Feasibility and extension of universal quantitative models for moisture content determination in beta-lactam powder injections by near-infrared spectroscopy
Anal Chim Acta 2008 Dec 23;630(2):131-40.PMID:19012824DOI:10.1016/j.aca.2008.09.050.
In present work, we investigated the feasibility of universal calibration models for moisture content determination of a much complicated products system of powder injections to simulate the process of building universal models for drug preparations with same INN (International Nonproprietary Name) from diverse formulations and sources. We also extended the applicability of universal model by model updating and calibration transfer. Firstly, a moisture content quantitative model for ceftriaxone sodium for injection was developed, the results show that calibration model established for products of some manufacturers is also available for the products of others. Then, we further constructed a multiplex calibration model for seven cephalosporins for injection ranging from 0.40 to 9.90%, yielding RMSECV and RMSEP of 0.283 and 0.261, respectively.
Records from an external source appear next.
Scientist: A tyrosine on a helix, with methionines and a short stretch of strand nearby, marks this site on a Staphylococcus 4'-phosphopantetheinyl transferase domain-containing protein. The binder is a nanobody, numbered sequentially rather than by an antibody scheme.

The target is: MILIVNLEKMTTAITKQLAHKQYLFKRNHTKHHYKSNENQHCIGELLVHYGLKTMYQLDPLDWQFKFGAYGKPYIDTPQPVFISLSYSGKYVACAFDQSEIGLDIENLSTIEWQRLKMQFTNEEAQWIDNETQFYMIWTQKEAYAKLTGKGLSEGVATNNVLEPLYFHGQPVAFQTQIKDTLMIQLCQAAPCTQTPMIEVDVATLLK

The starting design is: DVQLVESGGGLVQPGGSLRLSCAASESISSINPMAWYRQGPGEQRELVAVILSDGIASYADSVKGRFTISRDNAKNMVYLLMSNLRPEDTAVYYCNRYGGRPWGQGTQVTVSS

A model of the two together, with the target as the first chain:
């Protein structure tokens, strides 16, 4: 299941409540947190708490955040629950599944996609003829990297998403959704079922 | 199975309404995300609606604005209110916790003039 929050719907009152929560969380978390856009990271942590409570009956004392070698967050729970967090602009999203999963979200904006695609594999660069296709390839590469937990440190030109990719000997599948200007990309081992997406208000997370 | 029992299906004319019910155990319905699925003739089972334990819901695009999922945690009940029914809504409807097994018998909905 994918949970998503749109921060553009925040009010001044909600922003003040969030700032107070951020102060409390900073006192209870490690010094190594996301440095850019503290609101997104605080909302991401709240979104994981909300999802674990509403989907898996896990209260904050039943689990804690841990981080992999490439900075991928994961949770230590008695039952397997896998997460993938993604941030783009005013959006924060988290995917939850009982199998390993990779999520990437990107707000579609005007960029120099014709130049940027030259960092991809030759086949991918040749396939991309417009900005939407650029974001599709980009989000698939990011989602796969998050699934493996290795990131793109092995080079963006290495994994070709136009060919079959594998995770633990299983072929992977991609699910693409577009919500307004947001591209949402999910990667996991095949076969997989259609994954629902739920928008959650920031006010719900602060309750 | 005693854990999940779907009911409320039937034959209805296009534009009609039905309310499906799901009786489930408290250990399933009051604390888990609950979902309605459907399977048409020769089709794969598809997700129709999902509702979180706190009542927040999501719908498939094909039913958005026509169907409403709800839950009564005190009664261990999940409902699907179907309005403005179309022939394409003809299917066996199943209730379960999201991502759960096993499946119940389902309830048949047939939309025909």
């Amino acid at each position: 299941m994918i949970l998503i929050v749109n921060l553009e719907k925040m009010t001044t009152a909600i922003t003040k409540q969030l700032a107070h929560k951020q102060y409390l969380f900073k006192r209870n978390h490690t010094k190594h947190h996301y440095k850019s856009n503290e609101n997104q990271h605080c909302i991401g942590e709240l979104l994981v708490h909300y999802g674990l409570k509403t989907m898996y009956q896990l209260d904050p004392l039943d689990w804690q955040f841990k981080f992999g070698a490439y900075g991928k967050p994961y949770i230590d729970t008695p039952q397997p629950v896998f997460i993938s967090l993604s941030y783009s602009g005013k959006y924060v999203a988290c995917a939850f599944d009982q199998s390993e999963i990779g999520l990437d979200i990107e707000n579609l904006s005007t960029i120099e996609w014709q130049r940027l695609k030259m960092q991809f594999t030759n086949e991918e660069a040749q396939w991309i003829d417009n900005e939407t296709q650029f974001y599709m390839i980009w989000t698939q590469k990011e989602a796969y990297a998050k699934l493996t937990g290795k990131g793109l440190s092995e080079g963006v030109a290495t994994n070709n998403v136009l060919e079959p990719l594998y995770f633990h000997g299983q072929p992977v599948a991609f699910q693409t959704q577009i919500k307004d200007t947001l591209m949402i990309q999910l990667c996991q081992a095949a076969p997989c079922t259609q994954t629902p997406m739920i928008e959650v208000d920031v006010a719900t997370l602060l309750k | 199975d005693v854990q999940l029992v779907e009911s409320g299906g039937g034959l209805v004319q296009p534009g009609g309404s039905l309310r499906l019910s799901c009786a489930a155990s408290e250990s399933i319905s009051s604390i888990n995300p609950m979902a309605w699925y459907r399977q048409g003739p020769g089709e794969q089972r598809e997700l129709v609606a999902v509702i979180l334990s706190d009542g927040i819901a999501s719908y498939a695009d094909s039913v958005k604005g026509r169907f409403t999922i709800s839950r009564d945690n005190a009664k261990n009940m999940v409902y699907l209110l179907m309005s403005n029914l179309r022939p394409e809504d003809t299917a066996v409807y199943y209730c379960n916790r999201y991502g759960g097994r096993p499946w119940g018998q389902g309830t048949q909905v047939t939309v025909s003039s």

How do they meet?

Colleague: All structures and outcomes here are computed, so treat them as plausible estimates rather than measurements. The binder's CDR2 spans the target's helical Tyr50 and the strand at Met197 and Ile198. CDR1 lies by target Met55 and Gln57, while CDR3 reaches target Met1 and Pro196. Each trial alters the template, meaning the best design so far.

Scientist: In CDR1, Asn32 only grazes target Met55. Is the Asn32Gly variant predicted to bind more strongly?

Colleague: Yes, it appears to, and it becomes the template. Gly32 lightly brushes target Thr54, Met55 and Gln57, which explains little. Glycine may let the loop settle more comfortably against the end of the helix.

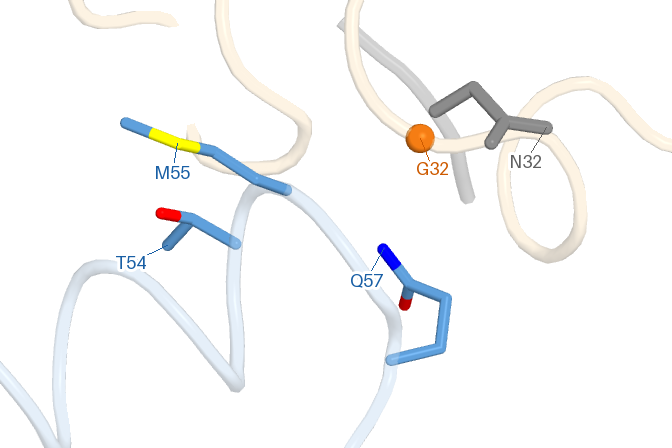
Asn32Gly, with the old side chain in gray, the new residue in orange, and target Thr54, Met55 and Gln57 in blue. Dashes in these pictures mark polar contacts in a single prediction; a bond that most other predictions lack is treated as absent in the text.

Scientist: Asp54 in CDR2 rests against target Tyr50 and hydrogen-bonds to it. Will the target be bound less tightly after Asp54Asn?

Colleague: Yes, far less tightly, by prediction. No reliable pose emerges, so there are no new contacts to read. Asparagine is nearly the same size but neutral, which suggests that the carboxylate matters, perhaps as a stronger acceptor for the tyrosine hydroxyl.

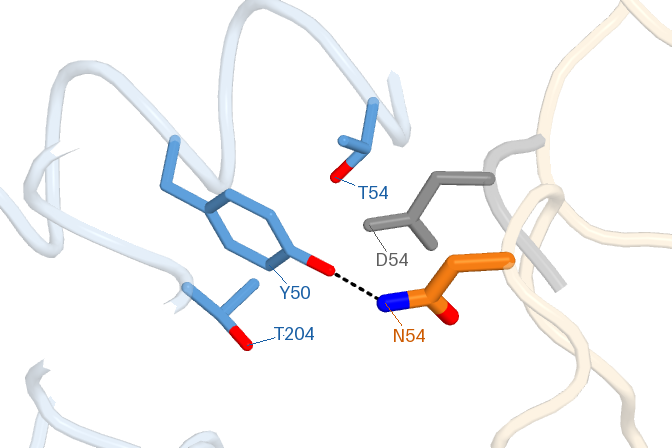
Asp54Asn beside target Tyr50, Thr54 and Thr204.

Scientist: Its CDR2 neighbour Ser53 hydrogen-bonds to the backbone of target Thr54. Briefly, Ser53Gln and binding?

However, this multiplex model could not predict samples of another cephalosporin (Ceftezole sodium) and one penicillins (penicillin G procaine) for injection accurately. With regard to such limits and the extension of universal models, two solutions are proposed: model updating (MU) and calibration transfer. Overall, model updating is a robust method for the analytical problem under consideration. When timely model updating is impractical, piecewise direct standardization (PDS) algorithm is more desirable and applied to transfer calibration model between different powder injections. Both two solutions have proven to be effective to extend the applicability of original universal models for the new products emerging.